The Electricity Generation Company (Egenco) has confirmed that its diesel-powered backup plants in Kanengo and Luwinga are stuttering due to fuel shortages.
The generators help stabilise electricity supply when hydropower levels drop.
“We depend on generators to supplement hydropower during deficits, but they cannot operate without fuel,” says Egenco spokesperson Moses Gwaza.
Power users at the receiving end of the Electricity Supply Corporation of Malawi (Escom) transmission lines bear the brunt of blackouts that span up to eight hours in some areas.
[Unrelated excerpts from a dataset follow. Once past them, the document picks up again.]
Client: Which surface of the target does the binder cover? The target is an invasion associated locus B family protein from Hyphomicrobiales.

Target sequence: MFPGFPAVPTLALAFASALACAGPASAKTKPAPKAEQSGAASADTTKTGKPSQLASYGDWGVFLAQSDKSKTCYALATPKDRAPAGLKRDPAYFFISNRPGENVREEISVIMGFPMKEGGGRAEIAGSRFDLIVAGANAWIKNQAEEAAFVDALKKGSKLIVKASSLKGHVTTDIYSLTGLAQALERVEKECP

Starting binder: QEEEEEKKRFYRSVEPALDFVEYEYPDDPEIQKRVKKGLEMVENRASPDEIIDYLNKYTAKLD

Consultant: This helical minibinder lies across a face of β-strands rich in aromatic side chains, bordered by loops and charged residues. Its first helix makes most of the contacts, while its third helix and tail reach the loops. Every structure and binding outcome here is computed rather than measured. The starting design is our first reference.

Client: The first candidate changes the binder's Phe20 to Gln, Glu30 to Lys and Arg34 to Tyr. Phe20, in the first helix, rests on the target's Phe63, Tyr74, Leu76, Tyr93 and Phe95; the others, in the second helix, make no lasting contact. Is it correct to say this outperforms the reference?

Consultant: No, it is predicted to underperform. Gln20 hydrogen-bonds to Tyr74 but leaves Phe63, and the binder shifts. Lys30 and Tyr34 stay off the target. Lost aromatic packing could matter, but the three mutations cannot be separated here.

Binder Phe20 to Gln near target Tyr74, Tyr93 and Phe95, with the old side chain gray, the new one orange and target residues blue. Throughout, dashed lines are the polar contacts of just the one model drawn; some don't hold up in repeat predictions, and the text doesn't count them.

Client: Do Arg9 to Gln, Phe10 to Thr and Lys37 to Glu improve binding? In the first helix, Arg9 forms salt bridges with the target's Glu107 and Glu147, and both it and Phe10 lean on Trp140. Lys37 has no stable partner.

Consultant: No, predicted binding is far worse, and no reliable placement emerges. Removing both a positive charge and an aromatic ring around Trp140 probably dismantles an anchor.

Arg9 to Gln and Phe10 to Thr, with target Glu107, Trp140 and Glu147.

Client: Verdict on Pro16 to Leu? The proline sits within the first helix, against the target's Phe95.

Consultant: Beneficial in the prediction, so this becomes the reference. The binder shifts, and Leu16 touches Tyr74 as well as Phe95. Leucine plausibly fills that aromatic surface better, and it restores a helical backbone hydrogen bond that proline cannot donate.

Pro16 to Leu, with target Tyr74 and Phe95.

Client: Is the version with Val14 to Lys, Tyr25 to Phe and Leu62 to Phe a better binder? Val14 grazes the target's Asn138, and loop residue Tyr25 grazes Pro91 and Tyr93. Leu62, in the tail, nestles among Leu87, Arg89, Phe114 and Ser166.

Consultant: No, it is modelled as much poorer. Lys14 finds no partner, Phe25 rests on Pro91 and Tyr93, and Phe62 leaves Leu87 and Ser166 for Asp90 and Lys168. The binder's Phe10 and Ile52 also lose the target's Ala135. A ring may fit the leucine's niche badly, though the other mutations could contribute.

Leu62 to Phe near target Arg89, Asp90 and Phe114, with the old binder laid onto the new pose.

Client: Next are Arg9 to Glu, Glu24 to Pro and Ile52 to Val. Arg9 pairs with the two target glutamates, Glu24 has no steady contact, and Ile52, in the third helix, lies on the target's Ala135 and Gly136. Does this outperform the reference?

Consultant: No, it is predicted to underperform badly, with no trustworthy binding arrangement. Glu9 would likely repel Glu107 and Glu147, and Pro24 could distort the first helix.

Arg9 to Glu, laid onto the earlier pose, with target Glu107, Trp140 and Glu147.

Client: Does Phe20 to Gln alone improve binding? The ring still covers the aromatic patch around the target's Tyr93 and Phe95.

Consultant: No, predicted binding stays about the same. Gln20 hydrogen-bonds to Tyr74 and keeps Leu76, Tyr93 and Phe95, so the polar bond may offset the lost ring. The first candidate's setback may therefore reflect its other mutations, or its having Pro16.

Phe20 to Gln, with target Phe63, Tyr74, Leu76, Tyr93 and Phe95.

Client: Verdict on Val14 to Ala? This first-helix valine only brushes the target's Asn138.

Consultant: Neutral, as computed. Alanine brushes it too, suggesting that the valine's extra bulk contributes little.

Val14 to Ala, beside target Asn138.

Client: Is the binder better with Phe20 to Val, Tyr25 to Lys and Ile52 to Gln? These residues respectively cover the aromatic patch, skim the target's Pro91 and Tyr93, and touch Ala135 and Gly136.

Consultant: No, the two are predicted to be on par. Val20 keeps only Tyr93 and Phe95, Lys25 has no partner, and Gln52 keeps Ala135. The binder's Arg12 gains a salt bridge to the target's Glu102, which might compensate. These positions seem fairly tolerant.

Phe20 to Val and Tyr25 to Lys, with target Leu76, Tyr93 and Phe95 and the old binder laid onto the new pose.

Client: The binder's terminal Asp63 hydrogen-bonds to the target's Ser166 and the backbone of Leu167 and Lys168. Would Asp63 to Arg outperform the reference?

To businesses, the worsening load shedding means reduced production hours, increased reliance on costly alternatives that eat into their profits.
Consumers Association of Malawi executive director John Kapito says the fuel shortages and power outages are exerting unprecedented pressure on households and businesses.
According to Mera, the country consumes approximately 845 000 litres of petrol and 834 000 litres of diesel, but supply is stuttering. Government spokesperson Shadric Namalomba blames it on forex scarcity and disruption in global supply chain via the Strait of Hormuz in the wake of the US-Israel-Iran war in the Middle East. At least a quarter of global petroleum shipments pass through the channel disrupted by US and Iran naval blockades.
However, Minister of Energy and Mining Jean Mathanga said the situation would improve by yesterday as over 100 tankers had entered the country.
However, for the worst affected poor Malawians, change needs no rhetoric. When enough fuel arrives, they will see it at the dry pumps now inundated with immobilised vehicles.